I struggle with wanting to hide ‘weapons’ all the time. Unfortunately when I do I become hyper aware of what I mean by ‘weapon’ and the thoughts stream in regardless of whether or not there is one in view. You’re not alone in the experience.
@Erick K  thank you  sometimes I feel like I’m alone with OCD but it’s good to hear that we’re not 
Hiding things is a compulsion and won't help you get better - it only makes OCD worse. Doing ERP will help you overcome this. I know it's hard to do, I'm having trouble doing ERP on the harm theme because it's my most difficult one. But I also know that doing compulsions only makes OCD worse, so I'm working on not doing compulsions when the intrusive thoughts happen... and working towards doing intentional ERP as the next step towards recovery.

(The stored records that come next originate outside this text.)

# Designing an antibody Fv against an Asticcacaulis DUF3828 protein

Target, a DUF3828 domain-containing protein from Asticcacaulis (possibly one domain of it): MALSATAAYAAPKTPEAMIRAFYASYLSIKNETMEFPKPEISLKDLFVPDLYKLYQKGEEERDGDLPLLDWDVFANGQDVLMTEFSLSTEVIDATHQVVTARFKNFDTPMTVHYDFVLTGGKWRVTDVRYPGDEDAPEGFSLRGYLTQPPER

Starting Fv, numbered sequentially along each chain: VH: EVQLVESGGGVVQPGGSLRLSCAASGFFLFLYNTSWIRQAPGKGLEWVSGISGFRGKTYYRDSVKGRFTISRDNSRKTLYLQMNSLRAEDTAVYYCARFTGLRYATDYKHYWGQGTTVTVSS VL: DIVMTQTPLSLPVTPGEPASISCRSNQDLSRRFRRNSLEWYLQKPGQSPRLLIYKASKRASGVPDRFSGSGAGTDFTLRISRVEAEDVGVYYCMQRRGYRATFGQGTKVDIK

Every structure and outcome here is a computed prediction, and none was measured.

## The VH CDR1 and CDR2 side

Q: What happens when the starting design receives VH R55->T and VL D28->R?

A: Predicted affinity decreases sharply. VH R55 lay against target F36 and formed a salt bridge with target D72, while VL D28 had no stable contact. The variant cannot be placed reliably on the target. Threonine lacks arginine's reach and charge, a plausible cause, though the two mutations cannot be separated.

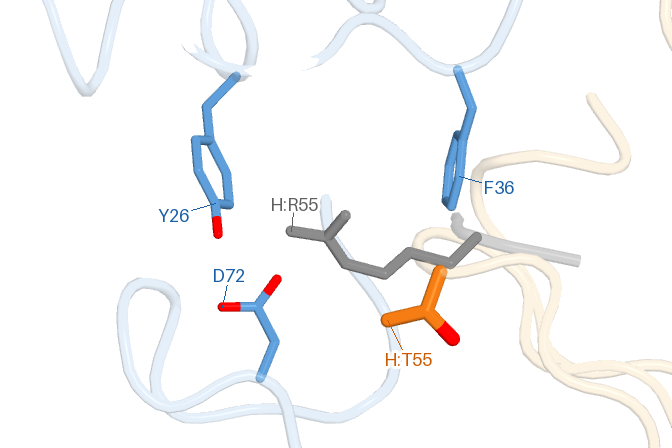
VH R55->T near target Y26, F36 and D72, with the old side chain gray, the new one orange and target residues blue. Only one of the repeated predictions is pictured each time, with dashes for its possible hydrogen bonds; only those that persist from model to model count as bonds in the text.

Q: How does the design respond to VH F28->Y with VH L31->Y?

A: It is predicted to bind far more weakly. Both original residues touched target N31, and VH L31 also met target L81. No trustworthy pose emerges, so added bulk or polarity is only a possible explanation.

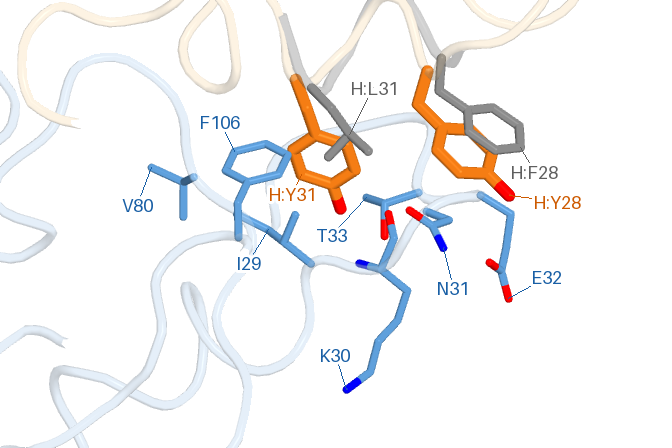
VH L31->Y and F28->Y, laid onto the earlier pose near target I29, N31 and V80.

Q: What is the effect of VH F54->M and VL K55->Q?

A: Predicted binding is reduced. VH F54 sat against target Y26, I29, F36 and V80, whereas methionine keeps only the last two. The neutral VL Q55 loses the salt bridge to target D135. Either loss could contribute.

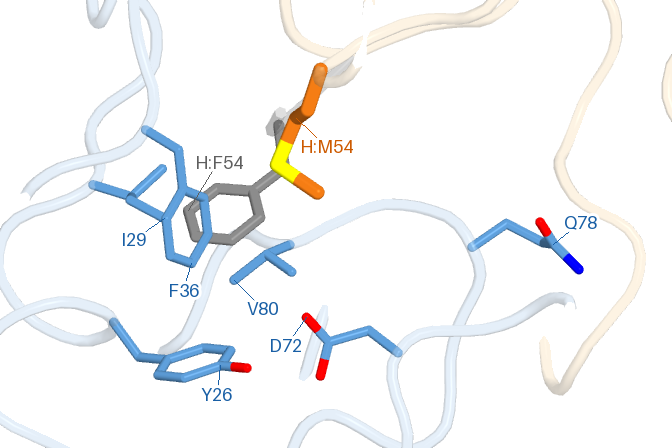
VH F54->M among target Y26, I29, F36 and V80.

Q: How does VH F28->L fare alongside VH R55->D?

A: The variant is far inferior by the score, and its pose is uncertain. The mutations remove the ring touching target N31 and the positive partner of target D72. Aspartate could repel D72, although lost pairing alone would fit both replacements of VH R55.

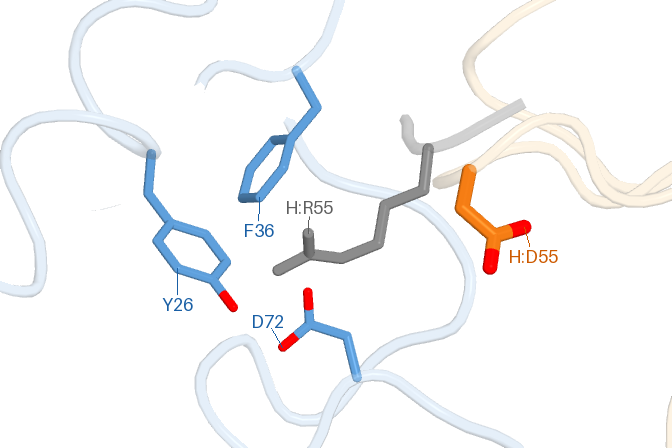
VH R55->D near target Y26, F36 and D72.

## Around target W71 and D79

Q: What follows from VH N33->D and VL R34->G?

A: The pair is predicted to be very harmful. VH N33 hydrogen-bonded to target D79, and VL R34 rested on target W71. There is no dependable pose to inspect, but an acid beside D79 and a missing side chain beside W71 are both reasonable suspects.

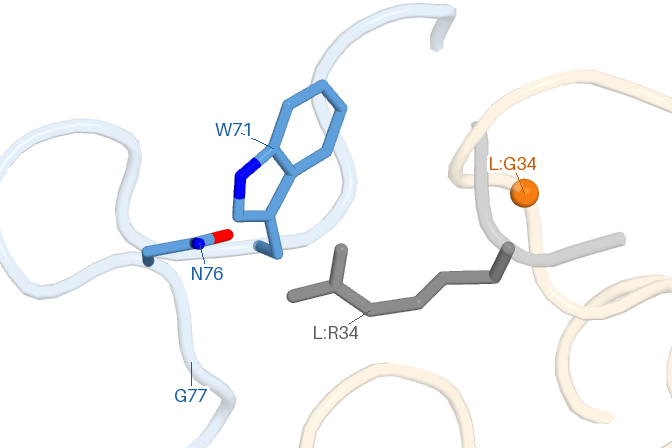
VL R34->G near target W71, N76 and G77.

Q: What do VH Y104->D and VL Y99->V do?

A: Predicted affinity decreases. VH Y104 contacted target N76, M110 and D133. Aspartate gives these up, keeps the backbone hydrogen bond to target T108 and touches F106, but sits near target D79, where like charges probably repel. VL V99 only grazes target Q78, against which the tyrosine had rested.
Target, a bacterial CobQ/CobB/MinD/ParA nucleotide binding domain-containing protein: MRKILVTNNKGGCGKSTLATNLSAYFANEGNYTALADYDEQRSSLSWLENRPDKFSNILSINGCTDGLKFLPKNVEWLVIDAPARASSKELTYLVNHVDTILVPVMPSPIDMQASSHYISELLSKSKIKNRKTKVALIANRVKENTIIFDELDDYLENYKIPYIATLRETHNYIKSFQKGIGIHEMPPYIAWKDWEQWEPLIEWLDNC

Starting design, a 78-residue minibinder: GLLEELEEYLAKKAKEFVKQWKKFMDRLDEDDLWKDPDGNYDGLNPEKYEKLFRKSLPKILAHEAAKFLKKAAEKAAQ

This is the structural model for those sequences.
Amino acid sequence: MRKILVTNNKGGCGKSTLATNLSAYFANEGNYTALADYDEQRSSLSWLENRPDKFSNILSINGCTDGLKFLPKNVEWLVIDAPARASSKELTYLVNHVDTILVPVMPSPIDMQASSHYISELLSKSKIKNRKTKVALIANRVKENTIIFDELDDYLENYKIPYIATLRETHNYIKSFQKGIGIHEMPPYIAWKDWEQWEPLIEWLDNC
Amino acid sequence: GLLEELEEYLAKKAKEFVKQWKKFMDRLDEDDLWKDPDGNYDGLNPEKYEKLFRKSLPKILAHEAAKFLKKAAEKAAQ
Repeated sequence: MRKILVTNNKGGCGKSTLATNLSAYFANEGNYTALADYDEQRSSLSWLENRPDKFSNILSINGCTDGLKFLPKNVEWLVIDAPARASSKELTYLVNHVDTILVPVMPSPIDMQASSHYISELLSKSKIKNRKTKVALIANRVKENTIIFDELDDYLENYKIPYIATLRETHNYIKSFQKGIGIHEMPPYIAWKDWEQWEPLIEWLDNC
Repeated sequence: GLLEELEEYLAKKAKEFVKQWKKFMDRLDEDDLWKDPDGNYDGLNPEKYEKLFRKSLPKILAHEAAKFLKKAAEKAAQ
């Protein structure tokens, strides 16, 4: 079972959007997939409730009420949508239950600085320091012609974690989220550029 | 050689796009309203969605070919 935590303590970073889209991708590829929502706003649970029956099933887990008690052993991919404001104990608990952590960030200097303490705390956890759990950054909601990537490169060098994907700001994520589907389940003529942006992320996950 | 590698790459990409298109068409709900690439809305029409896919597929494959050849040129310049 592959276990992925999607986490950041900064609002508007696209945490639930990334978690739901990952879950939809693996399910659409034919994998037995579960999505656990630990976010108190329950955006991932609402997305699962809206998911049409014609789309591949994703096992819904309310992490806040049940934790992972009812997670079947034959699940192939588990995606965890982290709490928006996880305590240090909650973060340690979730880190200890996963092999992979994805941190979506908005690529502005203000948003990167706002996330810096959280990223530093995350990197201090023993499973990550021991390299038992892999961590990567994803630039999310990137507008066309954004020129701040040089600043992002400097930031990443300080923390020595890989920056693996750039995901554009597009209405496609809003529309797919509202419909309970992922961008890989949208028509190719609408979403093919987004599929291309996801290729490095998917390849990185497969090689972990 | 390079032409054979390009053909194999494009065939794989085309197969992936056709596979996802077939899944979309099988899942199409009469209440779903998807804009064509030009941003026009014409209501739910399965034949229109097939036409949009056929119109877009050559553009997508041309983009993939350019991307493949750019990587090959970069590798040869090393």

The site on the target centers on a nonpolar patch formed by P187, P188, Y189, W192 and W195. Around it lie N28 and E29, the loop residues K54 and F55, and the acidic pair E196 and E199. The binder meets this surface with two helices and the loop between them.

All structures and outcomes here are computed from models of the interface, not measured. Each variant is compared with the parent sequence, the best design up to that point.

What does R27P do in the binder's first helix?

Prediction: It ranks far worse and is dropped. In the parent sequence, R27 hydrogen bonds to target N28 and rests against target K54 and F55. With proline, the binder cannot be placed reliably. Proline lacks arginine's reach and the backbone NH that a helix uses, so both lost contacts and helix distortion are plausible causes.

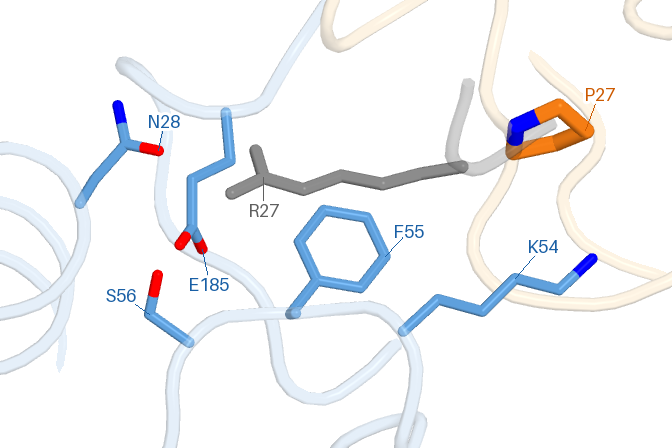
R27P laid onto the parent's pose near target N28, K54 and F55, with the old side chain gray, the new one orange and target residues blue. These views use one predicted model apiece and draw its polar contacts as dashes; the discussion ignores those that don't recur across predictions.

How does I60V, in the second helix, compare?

Have you ever felt the need to hide knives because you’re scared someone might hurt you while you’re sleeping? Or have your thoughts ever tried to convince you that you have feelings for your family members? Maybe you feel like you need to tell your parents to “drive safe” every time they go somewhere, believing that it will prevent them from crashing, or that something bad will happen if you don’t. These are things I’ve experienced, but they didn’t last long, and because of that, I’m unsure if I actually have OCD, as these thoughts don’t happen frequently. I’m 17, so maybe it’s still developing, but I’m not sure. At one point, I even thought I might be a psychopath and would become a serial killer (i was analyzing my past and feelings but it went away quickly) When I was a kid, I was also scared I had a tumor and constantly needed reassurance from my parents that everything is okay, but it wasn’t as intense. Recently, I’ve been scared that ghosts would come or that a demon would possess me, or that if i open my eyes i will se my dead uncle (i was 16😂) which kept me from sleeping. Are these signs of OCD? Should I consider getting treatment? About three months ago, I had my first big obsession about possibly having OCD itself (i was scared of going crazy, of feeling like this forever, of not being perfect, of not having control), and now I’ve been struggling with HOCD for three months. But I’m scared that I don’t even have OCD, and that these thoughts might be true. It’s funny because just a few months ago, I was terrified of having OCD, but now I feel like I want to have it. I think a traumatic experience with weed might have made my OCD worse, but I’m not sure. What do you think? I also found out that my mom is also hiding knifes and that she was also obsession over sickness…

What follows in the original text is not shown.